When a stock sells off, bullish traders looking to go long may think about buying call options (instead of shares) to increase their leverage.
Aside from the risk considerations that come with that choice, buying stock vs. options isn’t a six-of-one, half-dozen-of-the-other proposition. There are two basic questions experienced traders tend to ask when considering buying options to make a directional trade:
1. Are the options fairly priced?
2. How much of a risk is time decay?
Let’s see how a trader may have tackled these questions in light of one stock’s recent price action.
Chipmaker Micron (MU) rallied for a second-straight day on Wednesday after hitting a year-to-date low on Monday:
Source: Power E*TRADE
But MU has underperformed its sector over the past three months—it’s down roughly 20% since April 12 while the PHLX Semiconductor Index (SOXX) has broken even over that period. In this type of situation, would options be a viable choice for traders expecting a stock to rebound?
First, while determining an option’s real-time “fair value” in a constantly moving market is a challenge, knowing whether implied volatility (IV) is relatively high or low is one way some traders get a handle on whether an option may be relatively overpriced or underpriced. Translation: Options buyers try to avoid high-IV options in favor of low-IV ones (options sellers try to do the opposite).

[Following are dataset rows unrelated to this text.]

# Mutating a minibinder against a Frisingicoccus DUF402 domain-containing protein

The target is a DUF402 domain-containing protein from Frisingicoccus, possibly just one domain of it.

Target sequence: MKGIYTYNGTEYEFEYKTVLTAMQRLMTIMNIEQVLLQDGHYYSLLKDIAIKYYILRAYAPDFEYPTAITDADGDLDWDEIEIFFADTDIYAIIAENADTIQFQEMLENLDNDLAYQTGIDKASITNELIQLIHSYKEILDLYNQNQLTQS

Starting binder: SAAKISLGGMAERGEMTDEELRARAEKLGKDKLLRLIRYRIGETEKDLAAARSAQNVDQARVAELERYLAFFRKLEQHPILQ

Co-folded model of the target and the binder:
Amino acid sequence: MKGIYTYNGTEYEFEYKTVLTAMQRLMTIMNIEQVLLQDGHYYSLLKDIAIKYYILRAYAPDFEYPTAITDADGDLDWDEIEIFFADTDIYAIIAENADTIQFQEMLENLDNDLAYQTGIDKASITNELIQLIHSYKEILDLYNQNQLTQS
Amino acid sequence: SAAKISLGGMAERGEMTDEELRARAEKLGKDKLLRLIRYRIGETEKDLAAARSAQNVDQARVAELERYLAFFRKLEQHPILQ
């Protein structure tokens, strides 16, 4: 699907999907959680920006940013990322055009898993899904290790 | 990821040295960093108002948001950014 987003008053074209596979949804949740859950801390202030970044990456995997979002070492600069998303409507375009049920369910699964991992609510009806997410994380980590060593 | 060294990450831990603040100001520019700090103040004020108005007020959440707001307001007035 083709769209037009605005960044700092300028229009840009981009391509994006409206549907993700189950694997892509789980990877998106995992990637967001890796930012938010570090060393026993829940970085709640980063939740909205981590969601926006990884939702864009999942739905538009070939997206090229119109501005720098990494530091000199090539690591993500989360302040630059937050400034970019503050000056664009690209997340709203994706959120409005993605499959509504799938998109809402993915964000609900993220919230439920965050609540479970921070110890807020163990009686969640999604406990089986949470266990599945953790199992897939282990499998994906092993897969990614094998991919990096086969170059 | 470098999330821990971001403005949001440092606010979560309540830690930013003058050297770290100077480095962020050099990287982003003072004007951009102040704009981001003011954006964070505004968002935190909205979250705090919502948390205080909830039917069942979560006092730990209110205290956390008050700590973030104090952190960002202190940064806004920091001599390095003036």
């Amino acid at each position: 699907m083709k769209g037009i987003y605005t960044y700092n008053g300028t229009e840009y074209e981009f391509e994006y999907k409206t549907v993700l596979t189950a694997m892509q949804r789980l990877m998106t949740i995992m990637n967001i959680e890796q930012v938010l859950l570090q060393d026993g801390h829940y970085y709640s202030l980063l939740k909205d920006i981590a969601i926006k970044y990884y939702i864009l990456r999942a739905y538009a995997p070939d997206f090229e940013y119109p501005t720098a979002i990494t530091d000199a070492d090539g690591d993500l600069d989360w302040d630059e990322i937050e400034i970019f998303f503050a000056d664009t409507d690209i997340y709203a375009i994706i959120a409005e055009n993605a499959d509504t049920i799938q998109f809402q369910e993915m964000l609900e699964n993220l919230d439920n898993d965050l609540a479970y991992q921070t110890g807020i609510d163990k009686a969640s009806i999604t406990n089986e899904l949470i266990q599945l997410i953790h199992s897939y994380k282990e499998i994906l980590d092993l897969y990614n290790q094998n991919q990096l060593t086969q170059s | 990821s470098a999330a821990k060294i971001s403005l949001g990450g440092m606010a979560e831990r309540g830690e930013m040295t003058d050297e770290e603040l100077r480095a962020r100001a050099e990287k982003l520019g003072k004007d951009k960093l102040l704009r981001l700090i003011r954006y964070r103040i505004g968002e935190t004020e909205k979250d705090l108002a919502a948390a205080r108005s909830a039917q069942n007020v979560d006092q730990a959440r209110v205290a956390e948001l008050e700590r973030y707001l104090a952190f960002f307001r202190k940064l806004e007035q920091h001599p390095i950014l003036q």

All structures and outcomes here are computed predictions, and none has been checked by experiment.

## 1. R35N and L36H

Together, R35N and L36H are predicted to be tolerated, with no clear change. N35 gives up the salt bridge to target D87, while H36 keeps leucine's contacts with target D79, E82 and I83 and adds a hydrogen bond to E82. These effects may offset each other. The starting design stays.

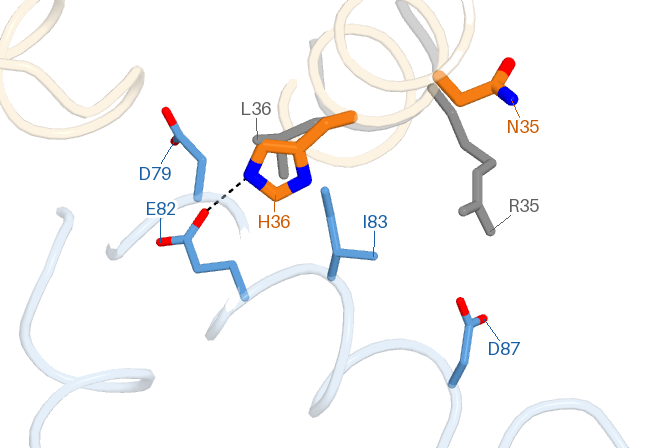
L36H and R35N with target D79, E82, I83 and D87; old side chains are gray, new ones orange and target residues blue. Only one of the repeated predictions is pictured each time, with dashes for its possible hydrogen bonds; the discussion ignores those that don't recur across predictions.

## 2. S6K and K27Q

And because big price moves—especially sharp sell-offs—can pump up IV, call options may not be as cheap as you think after a stock has made a big down move. For example, yesterday Healthcare Services Group (HSCG) fell more than 12% intraday, and IV for its August and September options was well above average. By contrast, although MU recently entered correction territory, its recent price action hasn’t been exceptionally volatile, and yesterday its IV was running a little below average:
Source: Power E*TRADE
Micron also showed up on a scan yesterday morning for tickers with 30-day IV below their 30-day historical volatility, another indication that IV was leaning toward the lower side rather than the higher side.
Regarding the second issue—time decay—options buyers always need to ask themselves whether the move they need to see in the underlying instrument will be big enough and occur soon enough to offset the constant loss of value that every option experiences. (As an aside, one reason some traders use vertical options spreads is that although the position’s long option is hurt by time decay, the short option benefits from it.)

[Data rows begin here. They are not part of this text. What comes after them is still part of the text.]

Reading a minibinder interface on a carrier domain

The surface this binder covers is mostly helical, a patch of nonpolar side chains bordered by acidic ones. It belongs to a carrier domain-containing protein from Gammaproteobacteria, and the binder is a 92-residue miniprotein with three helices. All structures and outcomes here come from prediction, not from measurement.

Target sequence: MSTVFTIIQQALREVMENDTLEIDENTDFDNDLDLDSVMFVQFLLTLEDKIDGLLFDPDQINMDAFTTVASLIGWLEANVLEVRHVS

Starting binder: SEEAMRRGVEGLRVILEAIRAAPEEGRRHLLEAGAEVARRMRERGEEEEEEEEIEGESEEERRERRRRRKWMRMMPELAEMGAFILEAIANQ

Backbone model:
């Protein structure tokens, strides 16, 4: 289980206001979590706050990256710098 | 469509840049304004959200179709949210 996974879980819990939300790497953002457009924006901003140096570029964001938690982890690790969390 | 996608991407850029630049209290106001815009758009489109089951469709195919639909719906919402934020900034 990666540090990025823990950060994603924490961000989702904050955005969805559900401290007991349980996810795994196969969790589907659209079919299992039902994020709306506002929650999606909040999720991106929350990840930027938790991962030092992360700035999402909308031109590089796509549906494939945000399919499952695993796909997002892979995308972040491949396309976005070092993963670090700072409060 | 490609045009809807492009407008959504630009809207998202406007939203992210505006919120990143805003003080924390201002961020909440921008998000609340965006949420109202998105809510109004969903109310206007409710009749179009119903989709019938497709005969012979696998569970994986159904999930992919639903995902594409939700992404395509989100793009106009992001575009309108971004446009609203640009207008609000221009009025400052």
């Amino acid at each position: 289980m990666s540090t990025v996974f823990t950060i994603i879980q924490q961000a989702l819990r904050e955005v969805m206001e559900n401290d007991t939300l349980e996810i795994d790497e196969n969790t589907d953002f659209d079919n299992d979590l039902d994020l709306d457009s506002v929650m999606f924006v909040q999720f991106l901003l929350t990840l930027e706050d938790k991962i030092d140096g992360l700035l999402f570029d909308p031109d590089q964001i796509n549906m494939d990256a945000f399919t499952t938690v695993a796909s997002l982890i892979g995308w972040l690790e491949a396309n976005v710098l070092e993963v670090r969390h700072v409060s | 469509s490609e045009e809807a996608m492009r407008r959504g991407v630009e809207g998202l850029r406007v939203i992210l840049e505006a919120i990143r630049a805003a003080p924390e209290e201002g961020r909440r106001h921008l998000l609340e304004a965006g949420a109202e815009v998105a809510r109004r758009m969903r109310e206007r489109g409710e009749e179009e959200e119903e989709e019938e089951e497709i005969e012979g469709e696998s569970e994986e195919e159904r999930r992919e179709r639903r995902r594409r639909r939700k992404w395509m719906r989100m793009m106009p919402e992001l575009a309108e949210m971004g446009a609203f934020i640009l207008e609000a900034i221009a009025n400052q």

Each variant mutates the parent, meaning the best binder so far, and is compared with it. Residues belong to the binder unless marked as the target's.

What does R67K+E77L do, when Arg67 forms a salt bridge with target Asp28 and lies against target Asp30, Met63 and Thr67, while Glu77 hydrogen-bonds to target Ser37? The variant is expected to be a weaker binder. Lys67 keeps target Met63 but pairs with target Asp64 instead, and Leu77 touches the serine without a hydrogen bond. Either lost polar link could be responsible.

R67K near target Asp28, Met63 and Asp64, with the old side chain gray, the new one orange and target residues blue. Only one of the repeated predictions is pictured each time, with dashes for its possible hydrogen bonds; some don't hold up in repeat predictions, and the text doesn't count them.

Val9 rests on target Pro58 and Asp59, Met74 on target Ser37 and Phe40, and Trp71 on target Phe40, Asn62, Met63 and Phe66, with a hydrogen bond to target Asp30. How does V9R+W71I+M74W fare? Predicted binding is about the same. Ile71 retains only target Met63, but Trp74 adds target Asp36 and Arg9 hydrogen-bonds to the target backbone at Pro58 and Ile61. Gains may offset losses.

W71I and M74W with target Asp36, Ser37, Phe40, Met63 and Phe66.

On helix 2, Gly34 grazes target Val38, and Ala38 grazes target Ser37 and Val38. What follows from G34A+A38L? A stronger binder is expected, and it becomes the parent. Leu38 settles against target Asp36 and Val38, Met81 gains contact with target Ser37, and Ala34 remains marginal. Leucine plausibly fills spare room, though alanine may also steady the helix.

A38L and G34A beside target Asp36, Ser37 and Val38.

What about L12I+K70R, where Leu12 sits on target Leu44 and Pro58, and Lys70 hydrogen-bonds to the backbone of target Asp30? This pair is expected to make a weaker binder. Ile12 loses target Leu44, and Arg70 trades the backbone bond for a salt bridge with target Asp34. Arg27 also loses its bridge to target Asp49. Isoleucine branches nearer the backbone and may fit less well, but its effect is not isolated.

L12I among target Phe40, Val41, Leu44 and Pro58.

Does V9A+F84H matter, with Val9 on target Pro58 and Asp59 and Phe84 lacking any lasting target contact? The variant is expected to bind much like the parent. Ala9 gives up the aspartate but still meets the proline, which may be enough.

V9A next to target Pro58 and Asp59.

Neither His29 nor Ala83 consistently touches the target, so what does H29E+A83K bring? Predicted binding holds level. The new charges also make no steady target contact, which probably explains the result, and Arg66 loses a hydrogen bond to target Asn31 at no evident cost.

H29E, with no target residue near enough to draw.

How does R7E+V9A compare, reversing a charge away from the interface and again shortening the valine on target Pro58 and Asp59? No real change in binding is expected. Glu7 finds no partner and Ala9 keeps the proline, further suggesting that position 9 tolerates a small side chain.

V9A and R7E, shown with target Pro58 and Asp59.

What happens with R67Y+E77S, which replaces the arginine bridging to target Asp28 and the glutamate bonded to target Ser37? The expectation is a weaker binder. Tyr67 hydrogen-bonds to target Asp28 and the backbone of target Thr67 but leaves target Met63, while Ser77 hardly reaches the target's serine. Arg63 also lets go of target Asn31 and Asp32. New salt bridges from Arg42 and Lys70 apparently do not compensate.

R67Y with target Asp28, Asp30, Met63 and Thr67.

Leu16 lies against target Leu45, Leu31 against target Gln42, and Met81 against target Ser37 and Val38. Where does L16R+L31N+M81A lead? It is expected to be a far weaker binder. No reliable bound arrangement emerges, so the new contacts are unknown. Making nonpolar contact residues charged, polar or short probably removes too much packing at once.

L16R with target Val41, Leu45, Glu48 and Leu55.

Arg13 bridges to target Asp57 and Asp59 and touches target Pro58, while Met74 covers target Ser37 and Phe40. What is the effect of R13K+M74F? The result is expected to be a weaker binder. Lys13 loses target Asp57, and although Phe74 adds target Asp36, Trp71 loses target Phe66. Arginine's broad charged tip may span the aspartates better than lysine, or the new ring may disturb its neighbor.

And because this loss accelerates toward the end of an option’s life (i.e., the final two or three weeks), traders considering buying options within this time window always need to be confident the underlying stock will move enough in their favor to make the trade worthwhile. If not, a more-distant expiration is a better choice. For example, August monthly options expire on August 20, which means the accelerated time decay window for these contracts is quickly approaching.
Ultimately, traders need to remember that just because a stock has fallen to what they may think is an attractive level, its call options aren’t automatically “good deals.” Volatility and time will have a lot to say about that.
Market Mover Update: No post-rebound slump for Allegiant Travel (ALGT)—the stock jumped more than 2% yesterday after Tuesday’s 8% rally (see “Calls take flight”).